Porque el deseo tiene que ver, en efecto, con el tiempo. Un deseo propio necesita para desarrollarse un tiempo propio. Un ritmo propio. Una velocidad propia. Una cadencia propia. El deseo es tiempo moldeable. Tiempo obediente a nuestras manos. Tiempo dócil. Tiempo que se somete a nosotros para dejar de someterse a lo social, a lo establecido, a los prejuicios, a las inercias conceptuales, a las palabras muertas, a lo esclavizado por la historia, a la presión de lo útil, a las convenciones, a las órdenes, a la fábrica de desfelices en que se ha convertido el mundo, a las tradiciones. Tiempo alfarero y sembrador y carpintero y escultor y masajista y cocinero: tiempo para los dedos, para la piel, para el amor.

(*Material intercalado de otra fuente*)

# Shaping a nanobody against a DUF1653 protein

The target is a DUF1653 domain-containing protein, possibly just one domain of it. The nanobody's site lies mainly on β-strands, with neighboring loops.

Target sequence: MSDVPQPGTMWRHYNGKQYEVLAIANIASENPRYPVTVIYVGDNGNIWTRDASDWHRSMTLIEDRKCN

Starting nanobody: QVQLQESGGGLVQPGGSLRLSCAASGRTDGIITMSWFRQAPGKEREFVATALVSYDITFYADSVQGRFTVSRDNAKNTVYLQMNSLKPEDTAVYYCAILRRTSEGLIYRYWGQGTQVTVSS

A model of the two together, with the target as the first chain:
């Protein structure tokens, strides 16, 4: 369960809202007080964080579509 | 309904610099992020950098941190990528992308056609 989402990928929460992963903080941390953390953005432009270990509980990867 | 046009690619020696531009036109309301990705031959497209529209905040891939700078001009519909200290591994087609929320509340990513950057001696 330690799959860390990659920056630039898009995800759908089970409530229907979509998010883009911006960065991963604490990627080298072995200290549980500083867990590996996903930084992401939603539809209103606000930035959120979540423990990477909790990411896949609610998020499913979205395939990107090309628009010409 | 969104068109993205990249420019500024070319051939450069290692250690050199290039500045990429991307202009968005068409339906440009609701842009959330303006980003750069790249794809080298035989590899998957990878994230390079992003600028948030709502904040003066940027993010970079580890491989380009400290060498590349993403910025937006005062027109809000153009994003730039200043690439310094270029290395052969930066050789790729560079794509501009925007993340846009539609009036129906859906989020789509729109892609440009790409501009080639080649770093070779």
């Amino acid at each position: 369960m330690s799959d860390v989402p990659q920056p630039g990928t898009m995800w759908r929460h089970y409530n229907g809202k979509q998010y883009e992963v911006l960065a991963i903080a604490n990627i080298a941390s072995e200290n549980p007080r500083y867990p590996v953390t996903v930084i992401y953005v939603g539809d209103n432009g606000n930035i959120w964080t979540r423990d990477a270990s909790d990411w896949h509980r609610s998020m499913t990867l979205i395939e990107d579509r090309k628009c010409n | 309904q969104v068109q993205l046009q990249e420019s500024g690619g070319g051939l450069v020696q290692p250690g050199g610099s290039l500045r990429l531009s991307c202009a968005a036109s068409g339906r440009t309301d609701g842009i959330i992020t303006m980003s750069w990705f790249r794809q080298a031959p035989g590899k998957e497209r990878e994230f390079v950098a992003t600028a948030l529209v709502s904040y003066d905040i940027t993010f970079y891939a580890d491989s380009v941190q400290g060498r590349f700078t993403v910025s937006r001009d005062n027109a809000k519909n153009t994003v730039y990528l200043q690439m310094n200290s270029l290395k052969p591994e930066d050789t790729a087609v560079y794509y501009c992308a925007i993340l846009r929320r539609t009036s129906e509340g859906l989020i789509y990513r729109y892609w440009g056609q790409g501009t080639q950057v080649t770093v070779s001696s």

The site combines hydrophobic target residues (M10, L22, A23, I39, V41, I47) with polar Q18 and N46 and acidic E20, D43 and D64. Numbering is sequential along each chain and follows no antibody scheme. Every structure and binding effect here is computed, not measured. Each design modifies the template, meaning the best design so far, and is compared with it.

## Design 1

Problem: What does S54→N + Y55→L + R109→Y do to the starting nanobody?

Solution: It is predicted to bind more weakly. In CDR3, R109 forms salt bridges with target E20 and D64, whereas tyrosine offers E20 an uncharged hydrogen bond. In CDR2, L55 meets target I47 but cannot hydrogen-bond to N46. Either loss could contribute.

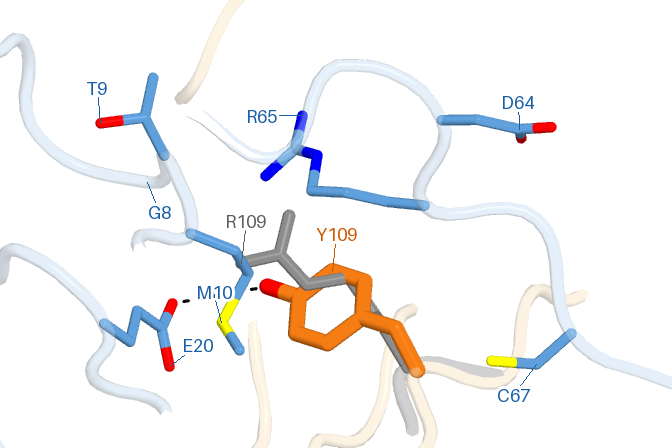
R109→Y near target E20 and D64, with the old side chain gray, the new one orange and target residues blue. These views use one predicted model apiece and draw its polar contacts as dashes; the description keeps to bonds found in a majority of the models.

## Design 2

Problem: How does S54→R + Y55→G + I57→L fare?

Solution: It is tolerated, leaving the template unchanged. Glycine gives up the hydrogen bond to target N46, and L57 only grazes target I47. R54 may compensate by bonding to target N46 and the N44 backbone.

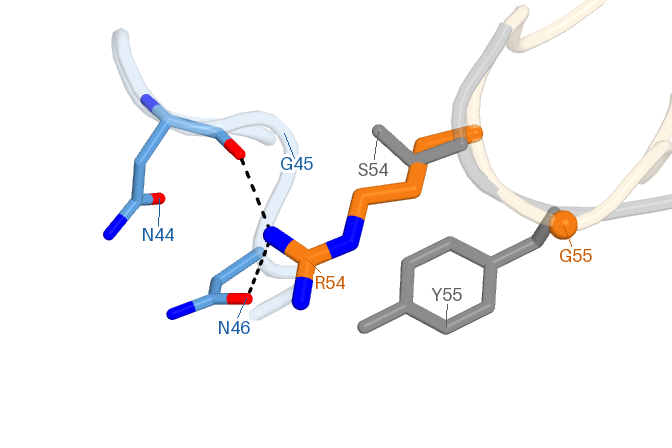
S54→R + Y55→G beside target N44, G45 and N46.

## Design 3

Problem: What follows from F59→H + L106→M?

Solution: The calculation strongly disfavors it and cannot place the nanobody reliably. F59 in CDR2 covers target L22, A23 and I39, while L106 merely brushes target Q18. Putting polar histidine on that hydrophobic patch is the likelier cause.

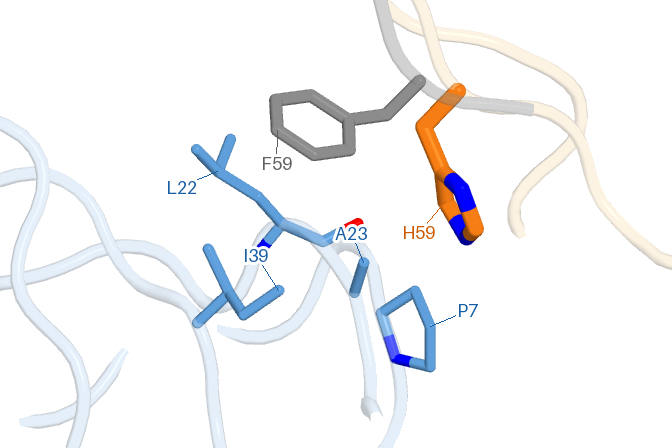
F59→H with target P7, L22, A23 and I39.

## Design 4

Tiempo inteligente que abdica de su inteligencia en beneficio de la bendita estulticia del cuerpo luminoso: el deseo es también eso. Y algo más: un modo sencillo de no complicarse la existencia diciendo no cuando es preciso decir sí y negándose con contumacia a algo o a alguien cuando es imprescindible dedicarles un gran sí solar y poderoso. Porque el deseo genuino nunca se equivoca. Digan los que digan todas esos poderes interesados en que pongamos nuestros deseos a trabajar para ellos (sus perfumes, sus vacaciones, sus cuentas de resultados, sus mezquinas modalidades de éxito, sus vidas invivibles, su erotismo en dos dimensiones y sin alma, sus lápices de labios, sus bestsellers, sus famosos, sus músicas ratoneras, sus deportistas de gomina y encefalograma plano), el deseo, cuando es propio y no inducido, nunca se equivoca. Haga la prueba. Conviértase usted en la prueba irrefutable de esto, en un ejemplo. Porque sin deseo no somos nadie. Y, hoy por hoy, no nos queda ninguna otra revolución posible que la del deseo.